_Assignment_
Word for word, restate the data that follows, omitting the images.

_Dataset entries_

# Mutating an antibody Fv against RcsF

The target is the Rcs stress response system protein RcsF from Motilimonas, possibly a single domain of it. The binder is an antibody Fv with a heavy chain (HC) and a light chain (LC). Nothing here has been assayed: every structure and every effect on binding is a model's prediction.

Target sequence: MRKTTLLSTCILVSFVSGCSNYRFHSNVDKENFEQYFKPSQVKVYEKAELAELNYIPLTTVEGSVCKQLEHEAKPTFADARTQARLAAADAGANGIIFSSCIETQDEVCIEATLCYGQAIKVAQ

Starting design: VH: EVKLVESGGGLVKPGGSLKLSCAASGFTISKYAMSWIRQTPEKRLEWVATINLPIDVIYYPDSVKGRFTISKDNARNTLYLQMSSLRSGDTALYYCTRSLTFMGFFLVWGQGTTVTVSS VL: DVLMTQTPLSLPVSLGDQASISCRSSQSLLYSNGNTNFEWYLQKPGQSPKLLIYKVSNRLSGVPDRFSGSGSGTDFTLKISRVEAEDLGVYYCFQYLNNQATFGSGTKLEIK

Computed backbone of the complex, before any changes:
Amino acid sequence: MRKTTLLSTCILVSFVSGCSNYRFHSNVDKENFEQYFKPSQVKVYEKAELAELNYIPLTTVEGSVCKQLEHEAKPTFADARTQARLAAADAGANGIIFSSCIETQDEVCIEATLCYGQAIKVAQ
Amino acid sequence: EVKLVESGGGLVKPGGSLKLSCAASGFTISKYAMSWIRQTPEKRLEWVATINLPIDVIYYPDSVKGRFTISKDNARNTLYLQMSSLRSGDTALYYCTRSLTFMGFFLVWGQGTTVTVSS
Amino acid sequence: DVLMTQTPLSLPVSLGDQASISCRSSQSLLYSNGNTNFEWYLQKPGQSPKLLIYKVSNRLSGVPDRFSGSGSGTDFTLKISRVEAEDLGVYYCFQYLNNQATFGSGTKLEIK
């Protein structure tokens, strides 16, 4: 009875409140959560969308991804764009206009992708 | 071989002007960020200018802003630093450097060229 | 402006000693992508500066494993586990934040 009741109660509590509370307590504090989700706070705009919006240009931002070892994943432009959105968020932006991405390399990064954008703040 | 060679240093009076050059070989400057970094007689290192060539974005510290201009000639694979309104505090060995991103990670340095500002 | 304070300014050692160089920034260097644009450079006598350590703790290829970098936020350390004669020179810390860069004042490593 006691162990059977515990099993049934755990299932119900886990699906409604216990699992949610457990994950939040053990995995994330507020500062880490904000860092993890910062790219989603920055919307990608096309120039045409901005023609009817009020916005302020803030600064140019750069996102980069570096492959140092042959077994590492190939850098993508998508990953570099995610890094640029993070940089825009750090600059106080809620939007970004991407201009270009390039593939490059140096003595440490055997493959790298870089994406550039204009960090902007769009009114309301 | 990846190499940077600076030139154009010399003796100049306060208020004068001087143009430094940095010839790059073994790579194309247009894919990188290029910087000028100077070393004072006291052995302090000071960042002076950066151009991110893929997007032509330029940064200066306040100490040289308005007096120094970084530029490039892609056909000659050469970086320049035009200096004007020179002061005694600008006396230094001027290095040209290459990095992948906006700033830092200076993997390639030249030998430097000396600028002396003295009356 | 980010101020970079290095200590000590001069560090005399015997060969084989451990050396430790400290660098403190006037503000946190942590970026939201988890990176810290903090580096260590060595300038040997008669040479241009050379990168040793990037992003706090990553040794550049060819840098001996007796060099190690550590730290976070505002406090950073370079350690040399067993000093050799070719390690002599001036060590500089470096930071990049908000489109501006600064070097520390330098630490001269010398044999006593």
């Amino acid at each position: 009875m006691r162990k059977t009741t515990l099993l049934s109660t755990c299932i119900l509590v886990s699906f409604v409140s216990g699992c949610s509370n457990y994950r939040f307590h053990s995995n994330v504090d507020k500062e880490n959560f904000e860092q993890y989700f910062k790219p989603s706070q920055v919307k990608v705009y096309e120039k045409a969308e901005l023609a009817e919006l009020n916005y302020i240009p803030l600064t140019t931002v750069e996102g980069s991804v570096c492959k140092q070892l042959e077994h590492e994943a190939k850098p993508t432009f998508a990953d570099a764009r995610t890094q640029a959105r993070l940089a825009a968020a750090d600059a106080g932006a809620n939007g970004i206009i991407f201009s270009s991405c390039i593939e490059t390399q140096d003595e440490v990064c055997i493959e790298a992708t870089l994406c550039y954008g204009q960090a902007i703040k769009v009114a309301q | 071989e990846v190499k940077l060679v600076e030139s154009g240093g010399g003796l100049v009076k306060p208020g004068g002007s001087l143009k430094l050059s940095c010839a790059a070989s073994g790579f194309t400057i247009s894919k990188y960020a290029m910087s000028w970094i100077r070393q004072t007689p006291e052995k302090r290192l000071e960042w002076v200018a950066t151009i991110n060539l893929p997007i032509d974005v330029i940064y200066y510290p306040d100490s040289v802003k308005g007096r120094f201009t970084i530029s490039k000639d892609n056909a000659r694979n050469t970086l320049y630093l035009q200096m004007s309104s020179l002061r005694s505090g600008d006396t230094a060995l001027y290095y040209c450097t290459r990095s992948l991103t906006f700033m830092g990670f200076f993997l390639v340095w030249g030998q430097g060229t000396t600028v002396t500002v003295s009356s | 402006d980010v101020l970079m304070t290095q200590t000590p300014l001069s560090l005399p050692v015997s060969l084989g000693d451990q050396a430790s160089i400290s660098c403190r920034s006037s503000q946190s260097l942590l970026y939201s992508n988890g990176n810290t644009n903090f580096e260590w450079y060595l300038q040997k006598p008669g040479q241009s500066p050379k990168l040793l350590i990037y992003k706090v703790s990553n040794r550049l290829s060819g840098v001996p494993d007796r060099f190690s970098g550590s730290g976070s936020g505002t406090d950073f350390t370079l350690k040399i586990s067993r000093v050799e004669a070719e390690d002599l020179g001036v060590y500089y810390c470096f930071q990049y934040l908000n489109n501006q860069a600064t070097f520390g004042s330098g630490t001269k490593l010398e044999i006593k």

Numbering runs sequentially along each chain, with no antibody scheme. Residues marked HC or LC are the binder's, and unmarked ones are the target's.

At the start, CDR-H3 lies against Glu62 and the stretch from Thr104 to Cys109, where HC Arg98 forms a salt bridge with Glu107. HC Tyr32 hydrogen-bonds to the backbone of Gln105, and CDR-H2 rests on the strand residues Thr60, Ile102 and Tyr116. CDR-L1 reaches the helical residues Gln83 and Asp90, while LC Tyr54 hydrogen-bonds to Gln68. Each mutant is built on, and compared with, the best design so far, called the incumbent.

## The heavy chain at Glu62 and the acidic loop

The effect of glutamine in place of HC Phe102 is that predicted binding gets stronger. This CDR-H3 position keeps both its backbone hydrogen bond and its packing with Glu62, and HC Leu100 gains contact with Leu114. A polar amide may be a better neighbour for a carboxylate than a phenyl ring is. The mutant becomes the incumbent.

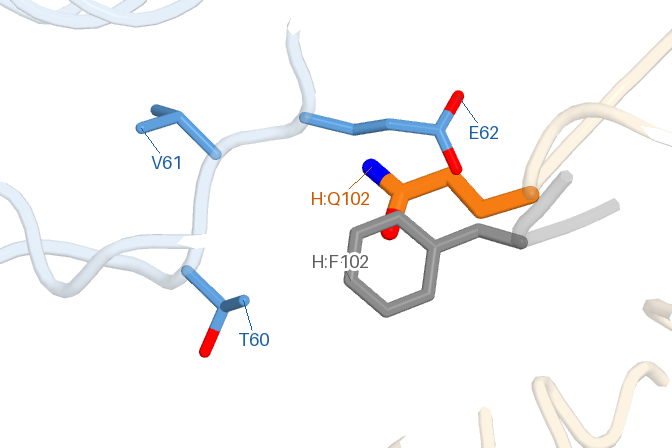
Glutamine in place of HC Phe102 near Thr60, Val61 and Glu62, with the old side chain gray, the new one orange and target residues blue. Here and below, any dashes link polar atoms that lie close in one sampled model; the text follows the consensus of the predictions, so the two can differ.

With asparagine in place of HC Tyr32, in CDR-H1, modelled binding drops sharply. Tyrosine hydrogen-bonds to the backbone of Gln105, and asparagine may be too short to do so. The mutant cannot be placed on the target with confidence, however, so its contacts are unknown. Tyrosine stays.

_Output for this exercise_
# Mutating an antibody Fv against RcsF

The target is the Rcs stress response system protein RcsF from Motilimonas, possibly a single domain of it. The binder is an antibody Fv with a heavy chain (HC) and a light chain (LC). Nothing here has been assayed: every structure and every effect on binding is a model's prediction.

Target sequence: MRKTTLLSTCILVSFVSGCSNYRFHSNVDKENFEQYFKPSQVKVYEKAELAELNYIPLTTVEGSVCKQLEHEAKPTFADARTQARLAAADAGANGIIFSSCIETQDEVCIEATLCYGQAIKVAQ

Starting design: VH: EVKLVESGGGLVKPGGSLKLSCAASGFTISKYAMSWIRQTPEKRLEWVATINLPIDVIYYPDSVKGRFTISKDNARNTLYLQMSSLRSGDTALYYCTRSLTFMGFFLVWGQGTTVTVSS VL: DVLMTQTPLSLPVSLGDQASISCRSSQSLLYSNGNTNFEWYLQKPGQSPKLLIYKVSNRLSGVPDRFSGSGSGTDFTLKISRVEAEDLGVYYCFQYLNNQATFGSGTKLEIK

Computed backbone of the complex, before any changes:
Amino acid sequence: MRKTTLLSTCILVSFVSGCSNYRFHSNVDKENFEQYFKPSQVKVYEKAELAELNYIPLTTVEGSVCKQLEHEAKPTFADARTQARLAAADAGANGIIFSSCIETQDEVCIEATLCYGQAIKVAQ
Amino acid sequence: EVKLVESGGGLVKPGGSLKLSCAASGFTISKYAMSWIRQTPEKRLEWVATINLPIDVIYYPDSVKGRFTISKDNARNTLYLQMSSLRSGDTALYYCTRSLTFMGFFLVWGQGTTVTVSS
Amino acid sequence: DVLMTQTPLSLPVSLGDQASISCRSSQSLLYSNGNTNFEWYLQKPGQSPKLLIYKVSNRLSGVPDRFSGSGSGTDFTLKISRVEAEDLGVYYCFQYLNNQATFGSGTKLEIK
């Protein structure tokens, strides 16, 4: 009875409140959560969308991804764009206009992708 | 071989002007960020200018802003630093450097060229 | 402006000693992508500066494993586990934040 009741109660509590509370307590504090989700706070705009919006240009931002070892994943432009959105968020932006991405390399990064954008703040 | 060679240093009076050059070989400057970094007689290192060539974005510290201009000639694979309104505090060995991103990670340095500002 | 304070300014050692160089920034260097644009450079006598350590703790290829970098936020350390004669020179810390860069004042490593 006691162990059977515990099993049934755990299932119900886990699906409604216990699992949610457990994950939040053990995995994330507020500062880490904000860092993890910062790219989603920055919307990608096309120039045409901005023609009817009020916005302020803030600064140019750069996102980069570096492959140092042959077994590492190939850098993508998508990953570099995610890094640029993070940089825009750090600059106080809620939007970004991407201009270009390039593939490059140096003595440490055997493959790298870089994406550039204009960090902007769009009114309301 | 990846190499940077600076030139154009010399003796100049306060208020004068001087143009430094940095010839790059073994790579194309247009894919990188290029910087000028100077070393004072006291052995302090000071960042002076950066151009991110893929997007032509330029940064200066306040100490040289308005007096120094970084530029490039892609056909000659050469970086320049035009200096004007020179002061005694600008006396230094001027290095040209290459990095992948906006700033830092200076993997390639030249030998430097000396600028002396003295009356 | 980010101020970079290095200590000590001069560090005399015997060969084989451990050396430790400290660098403190006037503000946190942590970026939201988890990176810290903090580096260590060595300038040997008669040479241009050379990168040793990037992003706090990553040794550049060819840098001996007796060099190690550590730290976070505002406090950073370079350690040399067993000093050799070719390690002599001036060590500089470096930071990049908000489109501006600064070097520390330098630490001269010398044999006593």
């Amino acid at each position: 009875m006691r162990k059977t009741t515990l099993l049934s109660t755990c299932i119900l509590v886990s699906f409604v409140s216990g699992c949610s509370n457990y994950r939040f307590h053990s995995n994330v504090d507020k500062e880490n959560f904000e860092q993890y989700f910062k790219p989603s706070q920055v919307k990608v705009y096309e120039k045409a969308e901005l023609a009817e919006l009020n916005y302020i240009p803030l600064t140019t931002v750069e996102g980069s991804v570096c492959k140092q070892l042959e077994h590492e994943a190939k850098p993508t432009f998508a990953d570099a764009r995610t890094q640029a959105r993070l940089a825009a968020a750090d600059a106080g932006a809620n939007g970004i206009i991407f201009s270009s991405c390039i593939e490059t390399q140096d003595e440490v990064c055997i493959e790298a992708t870089l994406c550039y954008g204009q960090a902007i703040k769009v009114a309301q | 071989e990846v190499k940077l060679v600076e030139s154009g240093g010399g003796l100049v009076k306060p208020g004068g002007s001087l143009k430094l050059s940095c010839a790059a070989s073994g790579f194309t400057i247009s894919k990188y960020a290029m910087s000028w970094i100077r070393q004072t007689p006291e052995k302090r290192l000071e960042w002076v200018a950066t151009i991110n060539l893929p997007i032509d974005v330029i940064y200066y510290p306040d100490s040289v802003k308005g007096r120094f201009t970084i530029s490039k000639d892609n056909a000659r694979n050469t970086l320049y630093l035009q200096m004007s309104s020179l002061r005694s505090g600008d006396t230094a060995l001027y290095y040209c450097t290459r990095s992948l991103t906006f700033m830092g990670f200076f993997l390639v340095w030249g030998q430097g060229t000396t600028v002396t500002v003295s009356s | 402006d980010v101020l970079m304070t290095q200590t000590p300014l001069s560090l005399p050692v015997s060969l084989g000693d451990q050396a430790s160089i400290s660098c403190r920034s006037s503000q946190s260097l942590l970026y939201s992508n988890g990176n810290t644009n903090f580096e260590w450079y060595l300038q040997k006598p008669g040479q241009s500066p050379k990168l040793l350590i990037y992003k706090v703790s990553n040794r550049l290829s060819g840098v001996p494993d007796r060099f190690s970098g550590s730290g976070s936020g505002t406090d950073f350390t370079l350690k040399i586990s067993r000093v050799e004669a070719e390690d002599l020179g001036v060590y500089y810390c470096f930071q990049y934040l908000n489109n501006q860069a600064t070097f520390g004042s330098g630490t001269k490593l010398e044999i006593k």

Numbering runs sequentially along each chain, with no antibody scheme. Residues marked HC or LC are the binder's, and unmarked ones are the target's.

At the start, CDR-H3 lies against Glu62 and the stretch from Thr104 to Cys109, where HC Arg98 forms a salt bridge with Glu107. HC Tyr32 hydrogen-bonds to the backbone of Gln105, and CDR-H2 rests on the strand residues Thr60, Ile102 and Tyr116. CDR-L1 reaches the helical residues Gln83 and Asp90, while LC Tyr54 hydrogen-bonds to Gln68. Each mutant is built on, and compared with, the best design so far, called the incumbent.

## The heavy chain at Glu62 and the acidic loop

The effect of glutamine in place of HC Phe102 is that predicted binding gets stronger. This CDR-H3 position keeps both its backbone hydrogen bond and its packing with Glu62, and HC Leu100 gains contact with Leu114. A polar amide may be a better neighbour for a carboxylate than a phenyl ring is. The mutant becomes the incumbent.

Glutamine in place of HC Phe102 near Thr60, Val61 and Glu62, with the old side chain gray, the new one orange and target residues blue. Here and below, any dashes link polar atoms that lie close in one sampled model; the text follows the consensus of the predictions, so the two can differ.

With asparagine in place of HC Tyr32, in CDR-H1, modelled binding drops sharply. Tyrosine hydrogen-bonds to the backbone of Gln105, and asparagine may be too short to do so. The mutant cannot be placed on the target with confidence, however, so its contacts are unknown. Tyrosine stays.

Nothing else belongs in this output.